Committee member Rep. Rob Schenck, R-Spring Hill, contended Florida already has sufficient programs to keep people out of nursing homes. But the state's nursing home diversion program, which serves 19,000 Floridians, has a waiting list of over 11,000 people, according to the Department of Elder Affairs. And two of the Senate's staunchest fiscal conservatives, Sens. J.D. Alexander of Lake Wales and Joe Negron of Stuart, broke ranks to join with the committee's four Democrats in voting to accept the money.
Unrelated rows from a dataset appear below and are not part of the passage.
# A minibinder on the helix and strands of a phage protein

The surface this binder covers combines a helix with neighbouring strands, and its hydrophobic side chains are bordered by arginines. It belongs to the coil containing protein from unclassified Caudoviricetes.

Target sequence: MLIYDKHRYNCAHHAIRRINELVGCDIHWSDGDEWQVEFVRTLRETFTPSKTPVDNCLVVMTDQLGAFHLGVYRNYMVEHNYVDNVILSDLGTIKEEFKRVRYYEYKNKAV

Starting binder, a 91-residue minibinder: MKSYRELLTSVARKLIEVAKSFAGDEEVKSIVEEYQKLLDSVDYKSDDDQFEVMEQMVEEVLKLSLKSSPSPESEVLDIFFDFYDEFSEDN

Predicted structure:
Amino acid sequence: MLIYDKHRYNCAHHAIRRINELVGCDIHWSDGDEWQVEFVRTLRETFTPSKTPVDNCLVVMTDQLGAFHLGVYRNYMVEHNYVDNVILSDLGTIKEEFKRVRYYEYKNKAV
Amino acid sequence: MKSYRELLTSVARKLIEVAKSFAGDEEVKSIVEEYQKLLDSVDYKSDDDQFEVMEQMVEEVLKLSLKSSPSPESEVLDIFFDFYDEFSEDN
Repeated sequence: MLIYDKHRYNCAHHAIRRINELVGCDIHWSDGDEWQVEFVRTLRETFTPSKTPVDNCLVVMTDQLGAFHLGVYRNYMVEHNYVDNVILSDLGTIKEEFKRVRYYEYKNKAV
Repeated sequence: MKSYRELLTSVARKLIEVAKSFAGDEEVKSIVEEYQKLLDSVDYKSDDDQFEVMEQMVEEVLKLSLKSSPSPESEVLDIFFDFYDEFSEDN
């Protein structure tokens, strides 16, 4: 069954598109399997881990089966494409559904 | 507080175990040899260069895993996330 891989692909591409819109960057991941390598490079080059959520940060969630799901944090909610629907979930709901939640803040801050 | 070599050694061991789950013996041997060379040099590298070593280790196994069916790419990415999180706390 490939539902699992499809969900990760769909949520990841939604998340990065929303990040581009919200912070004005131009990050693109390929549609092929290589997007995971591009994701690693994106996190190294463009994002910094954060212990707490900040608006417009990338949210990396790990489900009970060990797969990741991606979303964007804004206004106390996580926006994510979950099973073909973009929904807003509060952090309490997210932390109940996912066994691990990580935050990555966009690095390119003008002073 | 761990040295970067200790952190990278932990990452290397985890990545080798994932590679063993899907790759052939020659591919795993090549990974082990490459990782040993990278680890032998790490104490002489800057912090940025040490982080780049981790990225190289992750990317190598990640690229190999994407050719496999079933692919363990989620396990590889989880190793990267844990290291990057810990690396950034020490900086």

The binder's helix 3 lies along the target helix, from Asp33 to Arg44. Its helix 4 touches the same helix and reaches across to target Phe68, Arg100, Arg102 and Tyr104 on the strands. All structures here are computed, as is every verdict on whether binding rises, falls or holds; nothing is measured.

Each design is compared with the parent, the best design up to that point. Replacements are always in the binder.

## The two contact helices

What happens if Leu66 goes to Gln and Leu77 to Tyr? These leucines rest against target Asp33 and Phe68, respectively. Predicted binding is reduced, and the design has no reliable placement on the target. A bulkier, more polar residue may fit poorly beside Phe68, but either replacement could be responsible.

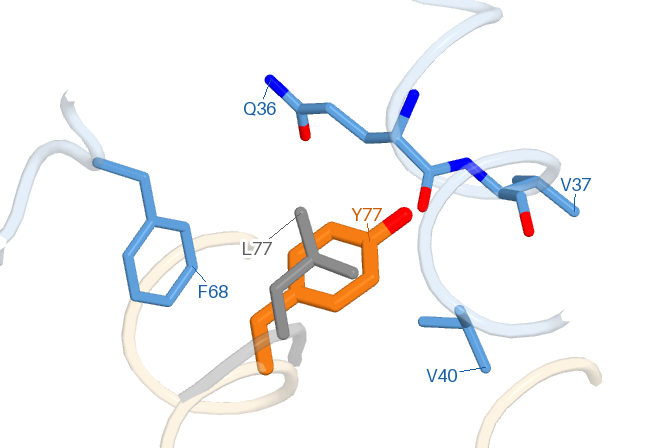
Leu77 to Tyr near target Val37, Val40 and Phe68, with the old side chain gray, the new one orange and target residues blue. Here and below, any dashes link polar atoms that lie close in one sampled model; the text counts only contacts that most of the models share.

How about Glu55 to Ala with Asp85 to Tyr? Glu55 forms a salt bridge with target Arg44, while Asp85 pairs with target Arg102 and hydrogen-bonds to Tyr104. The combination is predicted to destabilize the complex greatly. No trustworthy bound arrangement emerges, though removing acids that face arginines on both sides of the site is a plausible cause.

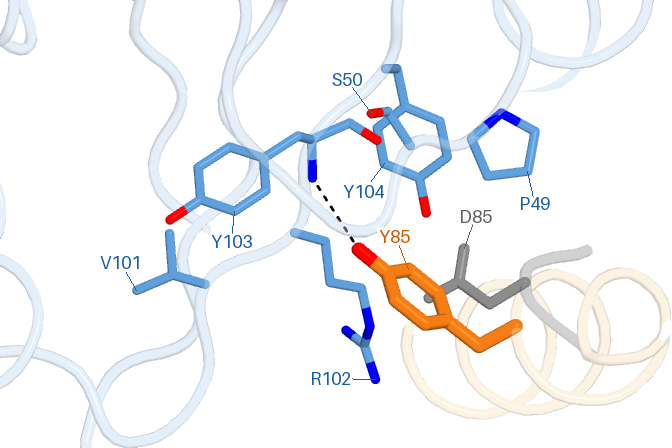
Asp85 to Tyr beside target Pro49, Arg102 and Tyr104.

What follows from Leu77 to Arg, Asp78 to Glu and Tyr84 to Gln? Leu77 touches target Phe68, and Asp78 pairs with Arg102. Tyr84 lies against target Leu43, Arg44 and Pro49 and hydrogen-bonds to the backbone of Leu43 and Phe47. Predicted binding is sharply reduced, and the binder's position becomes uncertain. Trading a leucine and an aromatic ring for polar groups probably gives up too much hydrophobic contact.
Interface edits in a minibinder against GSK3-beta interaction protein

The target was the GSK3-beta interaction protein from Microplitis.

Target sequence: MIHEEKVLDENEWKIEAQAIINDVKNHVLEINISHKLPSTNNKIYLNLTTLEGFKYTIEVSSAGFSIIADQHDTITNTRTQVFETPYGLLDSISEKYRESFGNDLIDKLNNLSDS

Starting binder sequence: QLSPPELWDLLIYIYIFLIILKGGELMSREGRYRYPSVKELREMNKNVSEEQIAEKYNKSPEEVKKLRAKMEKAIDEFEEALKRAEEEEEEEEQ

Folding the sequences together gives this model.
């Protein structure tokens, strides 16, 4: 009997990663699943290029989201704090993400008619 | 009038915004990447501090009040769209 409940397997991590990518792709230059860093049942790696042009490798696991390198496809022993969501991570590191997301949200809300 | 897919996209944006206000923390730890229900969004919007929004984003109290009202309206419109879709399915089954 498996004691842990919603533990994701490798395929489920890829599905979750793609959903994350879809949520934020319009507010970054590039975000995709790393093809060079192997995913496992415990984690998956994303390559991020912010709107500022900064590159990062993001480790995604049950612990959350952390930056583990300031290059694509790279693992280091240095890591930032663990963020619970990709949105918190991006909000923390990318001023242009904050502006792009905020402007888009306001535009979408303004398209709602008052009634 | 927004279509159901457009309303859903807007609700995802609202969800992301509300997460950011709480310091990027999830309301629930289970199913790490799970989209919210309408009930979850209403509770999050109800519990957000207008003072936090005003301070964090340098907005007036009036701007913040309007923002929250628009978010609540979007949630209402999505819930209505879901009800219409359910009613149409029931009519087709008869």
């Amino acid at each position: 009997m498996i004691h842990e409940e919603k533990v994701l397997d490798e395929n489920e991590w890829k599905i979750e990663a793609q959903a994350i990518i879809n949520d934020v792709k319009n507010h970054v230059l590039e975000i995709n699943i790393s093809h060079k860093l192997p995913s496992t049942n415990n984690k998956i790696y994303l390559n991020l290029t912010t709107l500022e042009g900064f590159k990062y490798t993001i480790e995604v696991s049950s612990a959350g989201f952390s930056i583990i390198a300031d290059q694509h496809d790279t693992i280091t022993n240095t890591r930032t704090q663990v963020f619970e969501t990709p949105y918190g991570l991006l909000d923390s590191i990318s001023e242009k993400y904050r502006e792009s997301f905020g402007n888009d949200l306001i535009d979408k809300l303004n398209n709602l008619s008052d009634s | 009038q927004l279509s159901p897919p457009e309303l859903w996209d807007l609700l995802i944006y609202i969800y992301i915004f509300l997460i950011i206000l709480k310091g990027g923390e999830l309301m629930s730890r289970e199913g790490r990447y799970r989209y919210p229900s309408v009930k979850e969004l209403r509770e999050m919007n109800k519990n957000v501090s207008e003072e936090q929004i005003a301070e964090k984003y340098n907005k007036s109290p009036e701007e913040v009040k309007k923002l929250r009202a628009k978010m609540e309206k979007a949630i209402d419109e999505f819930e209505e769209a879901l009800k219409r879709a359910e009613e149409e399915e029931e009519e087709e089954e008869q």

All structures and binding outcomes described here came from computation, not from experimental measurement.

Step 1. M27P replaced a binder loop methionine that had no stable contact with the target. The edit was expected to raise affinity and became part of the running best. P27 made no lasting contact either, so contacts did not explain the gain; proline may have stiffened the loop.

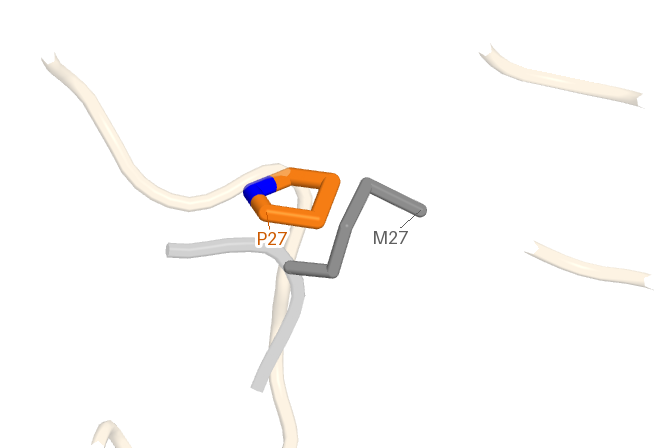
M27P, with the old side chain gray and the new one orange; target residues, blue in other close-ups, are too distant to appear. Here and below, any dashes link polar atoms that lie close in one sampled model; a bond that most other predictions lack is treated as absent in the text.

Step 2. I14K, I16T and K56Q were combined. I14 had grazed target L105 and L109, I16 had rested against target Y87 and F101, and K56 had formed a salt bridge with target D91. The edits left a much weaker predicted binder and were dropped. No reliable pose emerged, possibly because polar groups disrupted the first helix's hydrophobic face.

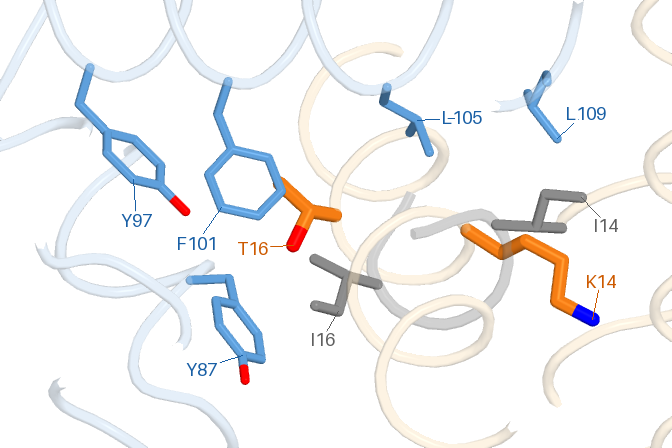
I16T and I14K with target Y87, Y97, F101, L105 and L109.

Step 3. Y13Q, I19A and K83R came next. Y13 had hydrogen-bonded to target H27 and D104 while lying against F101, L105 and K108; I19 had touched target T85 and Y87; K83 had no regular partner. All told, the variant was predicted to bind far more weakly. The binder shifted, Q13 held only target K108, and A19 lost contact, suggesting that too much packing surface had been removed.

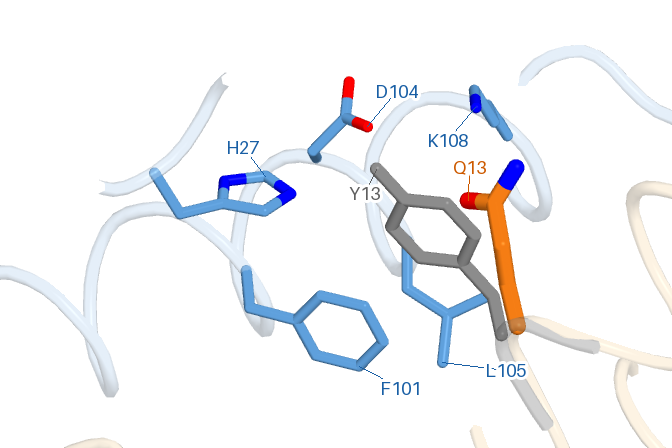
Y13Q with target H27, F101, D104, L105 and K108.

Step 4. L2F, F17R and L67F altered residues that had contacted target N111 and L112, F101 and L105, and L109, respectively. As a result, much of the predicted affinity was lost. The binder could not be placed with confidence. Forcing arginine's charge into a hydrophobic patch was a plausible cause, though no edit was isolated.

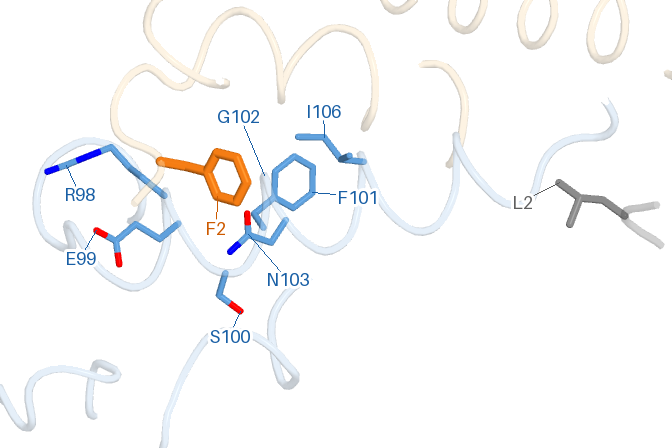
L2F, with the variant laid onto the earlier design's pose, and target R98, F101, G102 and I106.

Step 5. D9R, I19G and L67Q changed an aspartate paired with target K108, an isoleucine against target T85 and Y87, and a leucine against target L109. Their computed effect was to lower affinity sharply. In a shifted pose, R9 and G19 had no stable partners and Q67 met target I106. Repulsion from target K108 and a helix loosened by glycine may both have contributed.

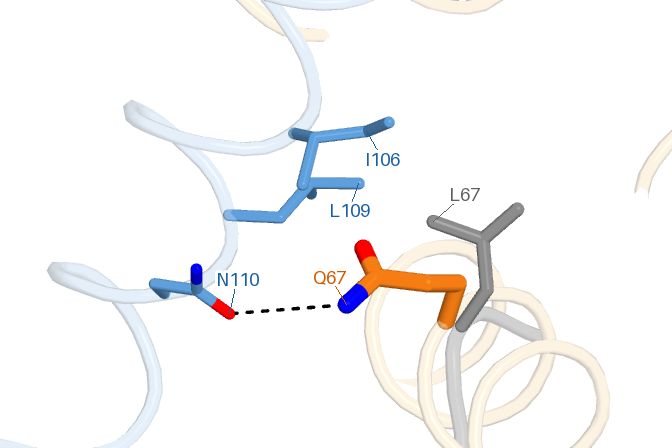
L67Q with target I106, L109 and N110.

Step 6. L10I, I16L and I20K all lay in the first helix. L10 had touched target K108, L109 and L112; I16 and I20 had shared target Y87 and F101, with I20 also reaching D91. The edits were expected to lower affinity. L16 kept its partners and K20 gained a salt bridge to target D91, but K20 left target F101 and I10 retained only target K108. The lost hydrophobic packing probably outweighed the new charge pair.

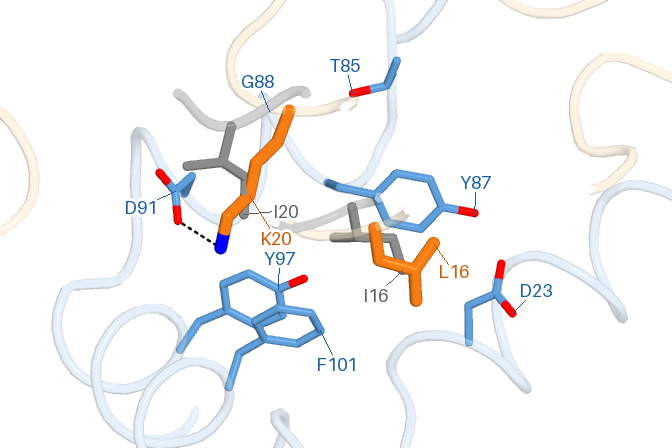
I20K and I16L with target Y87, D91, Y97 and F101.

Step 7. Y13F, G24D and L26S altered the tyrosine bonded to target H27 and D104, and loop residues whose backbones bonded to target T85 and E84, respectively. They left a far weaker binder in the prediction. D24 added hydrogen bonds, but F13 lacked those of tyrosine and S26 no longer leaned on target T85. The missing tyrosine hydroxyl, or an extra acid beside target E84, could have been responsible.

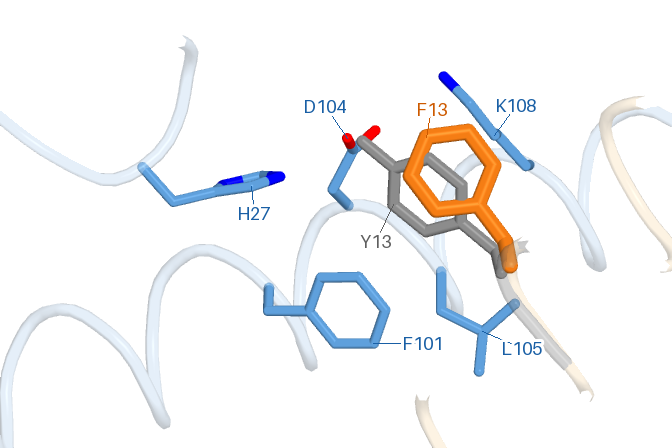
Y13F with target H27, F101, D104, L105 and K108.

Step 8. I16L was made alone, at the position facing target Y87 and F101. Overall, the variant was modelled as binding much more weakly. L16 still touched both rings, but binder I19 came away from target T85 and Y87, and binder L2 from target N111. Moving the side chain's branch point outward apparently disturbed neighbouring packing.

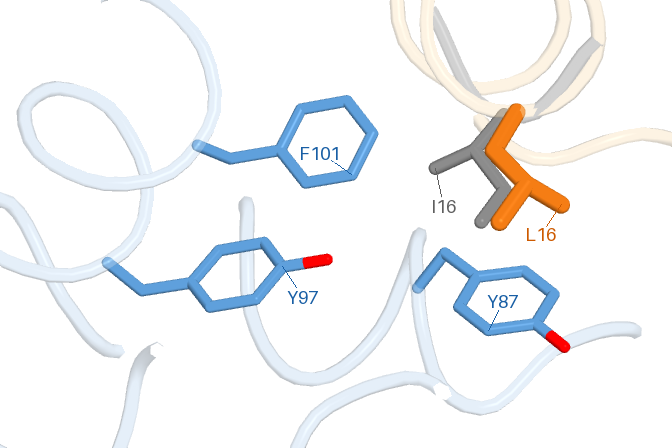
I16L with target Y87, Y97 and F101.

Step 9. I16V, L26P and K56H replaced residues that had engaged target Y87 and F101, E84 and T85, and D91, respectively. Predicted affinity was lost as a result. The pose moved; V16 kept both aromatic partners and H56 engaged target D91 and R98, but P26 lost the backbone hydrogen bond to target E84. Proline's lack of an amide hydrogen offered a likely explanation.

It's not the first time the hostility of Scott and legislative leaders toward federal health reform has led them to shortchange Floridians. Scott returned a $1 million federal grant that would have underwritten a system to allow consumers to monitor insurance rates. The Legislature turned away seven federal grants this year associated with federal health care reform worth more than $17 million, including $2 million for children's hospice care and $8 million for construction of community health centers.

Floridians should be appalled at the choices being made by the state's leaders. They would rather play political games than help the state's grandparents stay in their homes and communities. There is no justification for this cynical calculation.